Member of the Azad Kashmir Legislative Assembly
- Incumbent
- Assumed office 24 August 2026
- Preceded by: Chaudhry Latif Akbar
- Constituency: LA-31 Muzaffarabad-V

Personal details
- Party: Pakistan Muslim League (N) (2025-present)
- Other political affiliations: All Jammu and Kashmir Muslim Conference (until 2025)
- Relations: Attique Ahmed Khan (father-in-law)

= Saqib Majeed Raja =

Pakistani politician

Saqib Majeed Raja (ثاقب مجید راجہ) is a Pakistani politician who has been a member of the Azad Kashmir Legislative Assembly since August 2026. He is the son-in-law of Attique Ahmed Khan, the 7th and 10th Prime Minister of Azad Kashmir.

==Political career==
Raja contested the 2021 Azad Kashmiri general election from LA-31 Muzaffarabad-V as a candidate of All Jammu and Kashmir Muslim Conference (AJKMC), but was unsuccessful. He received votes and was defeated by Chaudhry Latif Akbar, a candidate of Pakistan People's Party (PPP).

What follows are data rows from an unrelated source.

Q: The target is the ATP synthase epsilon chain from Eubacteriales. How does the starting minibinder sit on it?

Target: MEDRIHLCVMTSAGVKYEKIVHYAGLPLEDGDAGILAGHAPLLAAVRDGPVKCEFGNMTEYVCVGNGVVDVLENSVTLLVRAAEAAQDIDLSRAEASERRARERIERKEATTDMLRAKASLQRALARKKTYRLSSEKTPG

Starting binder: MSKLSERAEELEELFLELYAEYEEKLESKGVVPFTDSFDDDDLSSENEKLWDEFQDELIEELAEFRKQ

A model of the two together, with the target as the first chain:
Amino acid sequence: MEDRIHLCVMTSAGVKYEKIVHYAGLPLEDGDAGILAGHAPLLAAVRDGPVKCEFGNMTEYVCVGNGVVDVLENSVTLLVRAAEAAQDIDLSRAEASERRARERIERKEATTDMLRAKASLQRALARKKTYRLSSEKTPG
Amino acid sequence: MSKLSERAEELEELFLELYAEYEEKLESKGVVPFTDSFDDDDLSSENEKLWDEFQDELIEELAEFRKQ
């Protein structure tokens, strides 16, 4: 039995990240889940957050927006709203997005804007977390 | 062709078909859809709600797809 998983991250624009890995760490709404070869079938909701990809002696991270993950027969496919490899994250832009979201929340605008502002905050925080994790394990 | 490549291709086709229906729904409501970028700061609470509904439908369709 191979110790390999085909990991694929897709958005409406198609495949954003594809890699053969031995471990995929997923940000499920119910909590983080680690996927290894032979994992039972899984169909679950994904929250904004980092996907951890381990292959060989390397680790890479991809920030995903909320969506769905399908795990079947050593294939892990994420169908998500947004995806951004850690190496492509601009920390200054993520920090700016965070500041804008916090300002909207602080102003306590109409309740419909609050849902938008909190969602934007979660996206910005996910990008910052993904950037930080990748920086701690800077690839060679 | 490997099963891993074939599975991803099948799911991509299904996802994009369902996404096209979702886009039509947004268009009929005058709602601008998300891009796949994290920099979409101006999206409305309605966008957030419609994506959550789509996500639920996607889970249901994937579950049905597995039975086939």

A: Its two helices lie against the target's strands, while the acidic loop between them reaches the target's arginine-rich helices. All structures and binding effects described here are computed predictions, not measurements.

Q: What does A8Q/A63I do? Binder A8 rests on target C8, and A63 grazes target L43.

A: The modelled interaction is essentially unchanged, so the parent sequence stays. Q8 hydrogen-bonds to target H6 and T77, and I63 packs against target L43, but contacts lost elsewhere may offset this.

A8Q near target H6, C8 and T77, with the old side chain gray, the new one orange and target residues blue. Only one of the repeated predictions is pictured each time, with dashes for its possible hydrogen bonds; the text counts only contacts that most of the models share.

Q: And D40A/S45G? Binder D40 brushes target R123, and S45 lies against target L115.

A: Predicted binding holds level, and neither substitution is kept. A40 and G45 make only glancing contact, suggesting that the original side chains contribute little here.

He joined Pakistan Muslim League (N) (PML(N)) on 27 December 2025.

He was elected to the Azad Kashmir Legislative Assembly from LA-31 Muzaffarabad-V as a candidate of PML(N) in the 2026 Azad Kashmiri general election. He received 32,511 votes, while the runner-up, Chaudhry Latif Akbar of PPP, received 23,957 votes.

On 4 September 2026, he was sworn into the cabinet of Prime Minister Ifitikhar Gilani.